What has driven the temperature down sharply at the end of previous interglacial warming periods?
So much talk and media exposure is spent on what is causing the warming. However, we may be overdue for the temperature drop. The details of our present Holocene period reveal that the temperature did level off around two thousand years or so and began to drop. Painfully obvious is the fact that it is now rising.
Now let me be clear. As I mentioned above, all the cycles are different and our present one cannot be predicted to any extensive degree of accuracy. Not only do we not have historical details to compare with, but after all we are dealing with a living being and living organisms do not behave like a machine in preciseness. Why we expect this and how well funded climate change deniers capitalise on lack of preciseness is the subject for another paper at some other time.
Let me answer the question above. We have a lot of scientific evidence to support the analysis of what starts the warming for the rapid temperature increase and ensuing start of an interglacial period. Not much has been documented about how the tail end, the cooling is forced. Melankovitch cycles are a major part of it, but I suggest that they need augmentation. The juxtaposition of the planet’s angle to the sun’s radiation and the sun’s distance do decrease, but these factors don’t appear to be able in themselves decrease the CO2 content and thus decrease the greenhouse effect. So what does?

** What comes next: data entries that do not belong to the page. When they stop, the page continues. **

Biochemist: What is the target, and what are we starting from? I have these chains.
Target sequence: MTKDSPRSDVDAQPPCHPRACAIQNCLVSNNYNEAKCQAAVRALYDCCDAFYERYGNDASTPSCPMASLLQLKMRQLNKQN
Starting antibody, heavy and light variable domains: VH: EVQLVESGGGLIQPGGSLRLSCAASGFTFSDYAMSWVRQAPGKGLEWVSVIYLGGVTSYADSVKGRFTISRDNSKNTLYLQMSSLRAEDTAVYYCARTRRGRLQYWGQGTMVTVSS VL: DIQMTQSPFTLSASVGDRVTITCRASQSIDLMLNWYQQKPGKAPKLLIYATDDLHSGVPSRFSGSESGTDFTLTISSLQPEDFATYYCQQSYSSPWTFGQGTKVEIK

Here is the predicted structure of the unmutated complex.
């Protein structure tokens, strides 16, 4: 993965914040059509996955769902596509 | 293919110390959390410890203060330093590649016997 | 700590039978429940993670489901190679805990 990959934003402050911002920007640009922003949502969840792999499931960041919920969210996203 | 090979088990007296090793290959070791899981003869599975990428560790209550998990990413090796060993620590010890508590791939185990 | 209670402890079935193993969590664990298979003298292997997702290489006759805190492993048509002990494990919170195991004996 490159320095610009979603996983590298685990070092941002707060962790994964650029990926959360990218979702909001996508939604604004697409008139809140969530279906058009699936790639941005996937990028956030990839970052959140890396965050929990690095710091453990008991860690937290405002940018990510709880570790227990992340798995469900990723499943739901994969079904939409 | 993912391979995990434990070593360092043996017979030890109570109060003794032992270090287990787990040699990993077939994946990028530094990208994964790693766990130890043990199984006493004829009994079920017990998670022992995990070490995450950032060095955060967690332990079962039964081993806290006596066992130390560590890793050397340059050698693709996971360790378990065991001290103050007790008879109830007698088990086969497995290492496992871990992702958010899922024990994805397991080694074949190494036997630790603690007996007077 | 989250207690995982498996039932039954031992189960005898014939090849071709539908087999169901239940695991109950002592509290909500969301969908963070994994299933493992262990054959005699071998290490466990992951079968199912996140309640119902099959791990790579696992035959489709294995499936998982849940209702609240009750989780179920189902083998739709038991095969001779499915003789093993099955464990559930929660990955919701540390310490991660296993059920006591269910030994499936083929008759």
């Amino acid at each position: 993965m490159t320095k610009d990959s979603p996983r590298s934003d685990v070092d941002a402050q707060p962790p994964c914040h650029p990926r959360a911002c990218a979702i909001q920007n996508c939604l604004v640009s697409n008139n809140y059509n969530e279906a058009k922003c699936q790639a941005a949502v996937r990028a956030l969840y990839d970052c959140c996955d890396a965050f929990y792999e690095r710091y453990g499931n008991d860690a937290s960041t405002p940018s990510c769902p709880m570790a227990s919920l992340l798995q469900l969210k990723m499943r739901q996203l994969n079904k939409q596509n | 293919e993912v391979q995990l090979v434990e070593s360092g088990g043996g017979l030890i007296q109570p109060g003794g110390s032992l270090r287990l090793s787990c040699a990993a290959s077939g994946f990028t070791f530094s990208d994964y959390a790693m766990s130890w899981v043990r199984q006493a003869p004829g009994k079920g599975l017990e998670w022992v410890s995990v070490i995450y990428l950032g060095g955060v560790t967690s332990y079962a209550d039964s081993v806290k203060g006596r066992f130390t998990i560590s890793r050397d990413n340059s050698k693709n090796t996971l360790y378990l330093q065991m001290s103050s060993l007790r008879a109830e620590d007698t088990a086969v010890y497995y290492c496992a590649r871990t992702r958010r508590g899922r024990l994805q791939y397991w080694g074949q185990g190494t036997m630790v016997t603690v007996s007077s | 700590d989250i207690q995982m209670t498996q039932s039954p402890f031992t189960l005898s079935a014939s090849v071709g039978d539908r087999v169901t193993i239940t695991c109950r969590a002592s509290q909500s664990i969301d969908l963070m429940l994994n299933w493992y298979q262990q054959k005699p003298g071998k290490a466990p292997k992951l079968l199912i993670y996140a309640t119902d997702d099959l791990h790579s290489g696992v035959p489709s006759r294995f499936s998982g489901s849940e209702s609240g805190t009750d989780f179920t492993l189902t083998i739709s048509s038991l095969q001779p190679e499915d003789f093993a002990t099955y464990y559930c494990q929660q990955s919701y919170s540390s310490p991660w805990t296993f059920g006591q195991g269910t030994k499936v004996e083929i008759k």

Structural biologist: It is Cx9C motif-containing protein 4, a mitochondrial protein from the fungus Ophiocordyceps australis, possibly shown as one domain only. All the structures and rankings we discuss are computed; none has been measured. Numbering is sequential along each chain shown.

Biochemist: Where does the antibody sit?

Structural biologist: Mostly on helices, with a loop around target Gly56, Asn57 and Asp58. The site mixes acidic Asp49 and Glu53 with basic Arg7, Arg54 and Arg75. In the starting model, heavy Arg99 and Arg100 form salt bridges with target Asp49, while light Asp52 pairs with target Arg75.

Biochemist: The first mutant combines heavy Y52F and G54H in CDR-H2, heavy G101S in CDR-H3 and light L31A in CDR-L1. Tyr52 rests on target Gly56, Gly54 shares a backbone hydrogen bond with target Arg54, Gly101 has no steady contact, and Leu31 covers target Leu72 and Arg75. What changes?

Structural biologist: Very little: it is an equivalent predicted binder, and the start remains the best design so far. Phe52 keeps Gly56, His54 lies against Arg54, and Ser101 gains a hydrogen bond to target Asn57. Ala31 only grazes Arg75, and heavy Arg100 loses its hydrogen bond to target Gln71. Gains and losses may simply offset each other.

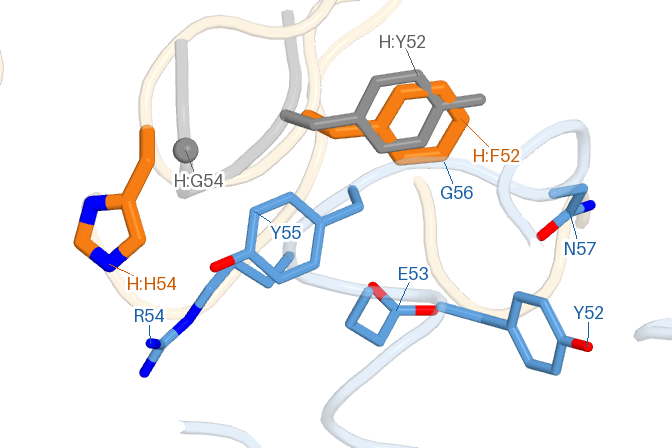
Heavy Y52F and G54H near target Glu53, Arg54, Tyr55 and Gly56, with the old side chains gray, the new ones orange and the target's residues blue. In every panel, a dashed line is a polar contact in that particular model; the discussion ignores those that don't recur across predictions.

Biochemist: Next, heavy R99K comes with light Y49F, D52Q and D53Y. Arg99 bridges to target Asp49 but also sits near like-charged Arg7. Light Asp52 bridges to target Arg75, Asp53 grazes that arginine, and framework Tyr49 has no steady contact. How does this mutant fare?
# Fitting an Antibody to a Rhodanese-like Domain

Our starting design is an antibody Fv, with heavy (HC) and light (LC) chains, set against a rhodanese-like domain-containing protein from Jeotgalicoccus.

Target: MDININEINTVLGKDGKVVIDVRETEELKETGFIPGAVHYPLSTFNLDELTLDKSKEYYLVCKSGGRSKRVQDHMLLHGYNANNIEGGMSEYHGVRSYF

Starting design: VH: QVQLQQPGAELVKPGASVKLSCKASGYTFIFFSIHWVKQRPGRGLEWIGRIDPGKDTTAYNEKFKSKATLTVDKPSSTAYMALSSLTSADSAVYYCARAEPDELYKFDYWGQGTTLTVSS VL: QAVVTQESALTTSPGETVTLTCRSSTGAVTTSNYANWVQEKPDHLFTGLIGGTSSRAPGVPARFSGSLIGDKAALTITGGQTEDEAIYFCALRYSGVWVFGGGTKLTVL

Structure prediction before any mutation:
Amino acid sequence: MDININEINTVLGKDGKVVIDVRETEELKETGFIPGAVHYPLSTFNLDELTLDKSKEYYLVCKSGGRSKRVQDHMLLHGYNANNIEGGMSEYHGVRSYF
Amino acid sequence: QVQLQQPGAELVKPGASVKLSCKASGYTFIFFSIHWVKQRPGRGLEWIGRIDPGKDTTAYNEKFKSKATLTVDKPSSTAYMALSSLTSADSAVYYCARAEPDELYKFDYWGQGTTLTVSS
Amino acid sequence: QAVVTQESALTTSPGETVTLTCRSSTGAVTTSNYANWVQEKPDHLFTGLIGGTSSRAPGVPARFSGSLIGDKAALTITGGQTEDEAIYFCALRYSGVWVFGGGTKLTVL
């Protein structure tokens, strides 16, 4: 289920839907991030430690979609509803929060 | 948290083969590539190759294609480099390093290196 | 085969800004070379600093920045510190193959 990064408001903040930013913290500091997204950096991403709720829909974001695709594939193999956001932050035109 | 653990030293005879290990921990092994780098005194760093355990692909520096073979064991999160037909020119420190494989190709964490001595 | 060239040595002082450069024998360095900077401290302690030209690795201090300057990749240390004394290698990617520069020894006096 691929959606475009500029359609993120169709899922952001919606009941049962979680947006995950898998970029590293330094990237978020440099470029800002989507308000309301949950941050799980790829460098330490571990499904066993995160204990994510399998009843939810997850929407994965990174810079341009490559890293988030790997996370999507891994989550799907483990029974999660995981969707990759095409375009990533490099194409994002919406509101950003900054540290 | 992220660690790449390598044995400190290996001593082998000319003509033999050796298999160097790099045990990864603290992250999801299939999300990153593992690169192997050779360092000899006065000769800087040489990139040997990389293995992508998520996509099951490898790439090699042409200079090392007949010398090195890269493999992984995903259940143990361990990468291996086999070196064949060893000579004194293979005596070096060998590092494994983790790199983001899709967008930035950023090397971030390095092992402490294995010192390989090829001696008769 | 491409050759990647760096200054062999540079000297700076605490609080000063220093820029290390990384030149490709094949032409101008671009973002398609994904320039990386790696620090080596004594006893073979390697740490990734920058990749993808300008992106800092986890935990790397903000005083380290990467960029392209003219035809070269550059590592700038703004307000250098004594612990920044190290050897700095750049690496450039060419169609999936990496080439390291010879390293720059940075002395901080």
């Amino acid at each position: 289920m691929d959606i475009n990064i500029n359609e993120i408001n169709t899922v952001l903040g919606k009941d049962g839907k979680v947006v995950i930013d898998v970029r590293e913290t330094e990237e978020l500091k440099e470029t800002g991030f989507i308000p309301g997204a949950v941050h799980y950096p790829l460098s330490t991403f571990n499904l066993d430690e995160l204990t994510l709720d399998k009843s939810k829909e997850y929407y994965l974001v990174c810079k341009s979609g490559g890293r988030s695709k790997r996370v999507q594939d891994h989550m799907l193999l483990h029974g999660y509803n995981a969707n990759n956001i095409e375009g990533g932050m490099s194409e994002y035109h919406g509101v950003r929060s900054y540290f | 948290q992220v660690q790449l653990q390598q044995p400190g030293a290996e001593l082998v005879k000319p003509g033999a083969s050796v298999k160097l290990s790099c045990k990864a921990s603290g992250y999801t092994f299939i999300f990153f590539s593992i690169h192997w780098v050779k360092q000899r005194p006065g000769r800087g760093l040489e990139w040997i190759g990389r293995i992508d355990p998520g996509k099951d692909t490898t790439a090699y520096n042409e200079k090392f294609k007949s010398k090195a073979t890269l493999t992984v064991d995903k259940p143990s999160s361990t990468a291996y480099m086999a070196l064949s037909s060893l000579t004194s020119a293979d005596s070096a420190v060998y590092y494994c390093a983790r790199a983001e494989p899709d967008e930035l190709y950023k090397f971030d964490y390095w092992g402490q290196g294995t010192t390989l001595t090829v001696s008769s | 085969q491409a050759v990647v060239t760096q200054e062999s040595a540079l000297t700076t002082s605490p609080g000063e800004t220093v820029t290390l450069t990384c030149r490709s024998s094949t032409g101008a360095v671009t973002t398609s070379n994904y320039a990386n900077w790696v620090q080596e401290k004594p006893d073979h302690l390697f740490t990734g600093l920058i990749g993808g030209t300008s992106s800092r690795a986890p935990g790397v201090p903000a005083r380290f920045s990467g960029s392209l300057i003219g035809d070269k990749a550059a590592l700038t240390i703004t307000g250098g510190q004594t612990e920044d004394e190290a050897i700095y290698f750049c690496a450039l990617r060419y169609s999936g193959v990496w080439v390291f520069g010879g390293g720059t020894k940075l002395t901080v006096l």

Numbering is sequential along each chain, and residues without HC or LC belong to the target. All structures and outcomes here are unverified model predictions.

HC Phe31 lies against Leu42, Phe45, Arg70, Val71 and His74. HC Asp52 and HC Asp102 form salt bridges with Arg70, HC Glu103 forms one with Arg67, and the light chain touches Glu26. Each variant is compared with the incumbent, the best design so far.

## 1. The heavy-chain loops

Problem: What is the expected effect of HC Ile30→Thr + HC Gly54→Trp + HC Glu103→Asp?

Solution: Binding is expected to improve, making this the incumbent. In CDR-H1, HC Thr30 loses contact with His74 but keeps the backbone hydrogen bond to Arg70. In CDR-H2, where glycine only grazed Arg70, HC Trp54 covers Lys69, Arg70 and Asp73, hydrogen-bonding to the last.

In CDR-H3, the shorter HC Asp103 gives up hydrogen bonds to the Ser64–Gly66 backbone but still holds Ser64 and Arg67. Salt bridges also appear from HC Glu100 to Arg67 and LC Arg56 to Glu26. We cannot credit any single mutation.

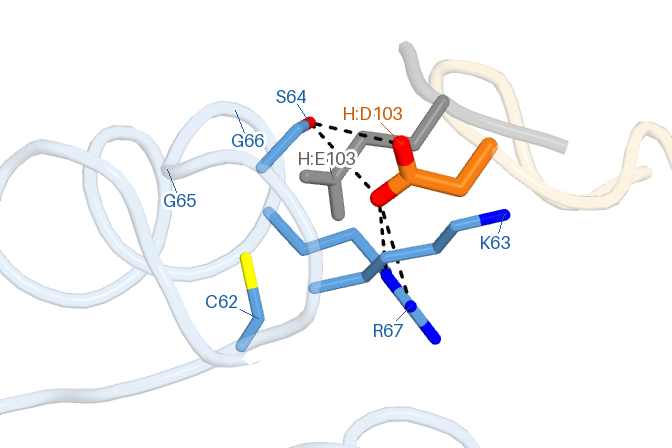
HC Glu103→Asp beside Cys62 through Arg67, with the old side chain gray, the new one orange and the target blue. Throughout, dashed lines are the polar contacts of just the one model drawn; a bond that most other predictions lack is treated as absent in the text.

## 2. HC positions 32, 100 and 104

- Yes, billions of trees, bushes and tall grass that slowly follow the melting glaciers northward in the northern hemisphere and southward in the southern hemisphere. This vegetation not only sucks up tons of CO2 but from transpiration helps form significant cloud cover whose overall effect is to increase the deflection of the sun’s radiation more than their addition to the greenhouse effect. Could we look back at the endings of previous interglacial periods, we would see these billions of trees and miles of long grass and savannah constantly pulling CO2 from the atmosphere; reducing the greenhouse effect adding to the decreased insolation and thereby causing a sudden tipping point for the temperature decline. The complete halt in forest harvesting and massive planting is simply the least expensive and most overall beneficial action that could be taken to mitigate the effects of the greenhouse effect. There are now sacred cows in India; there could be sacred trees worldwide.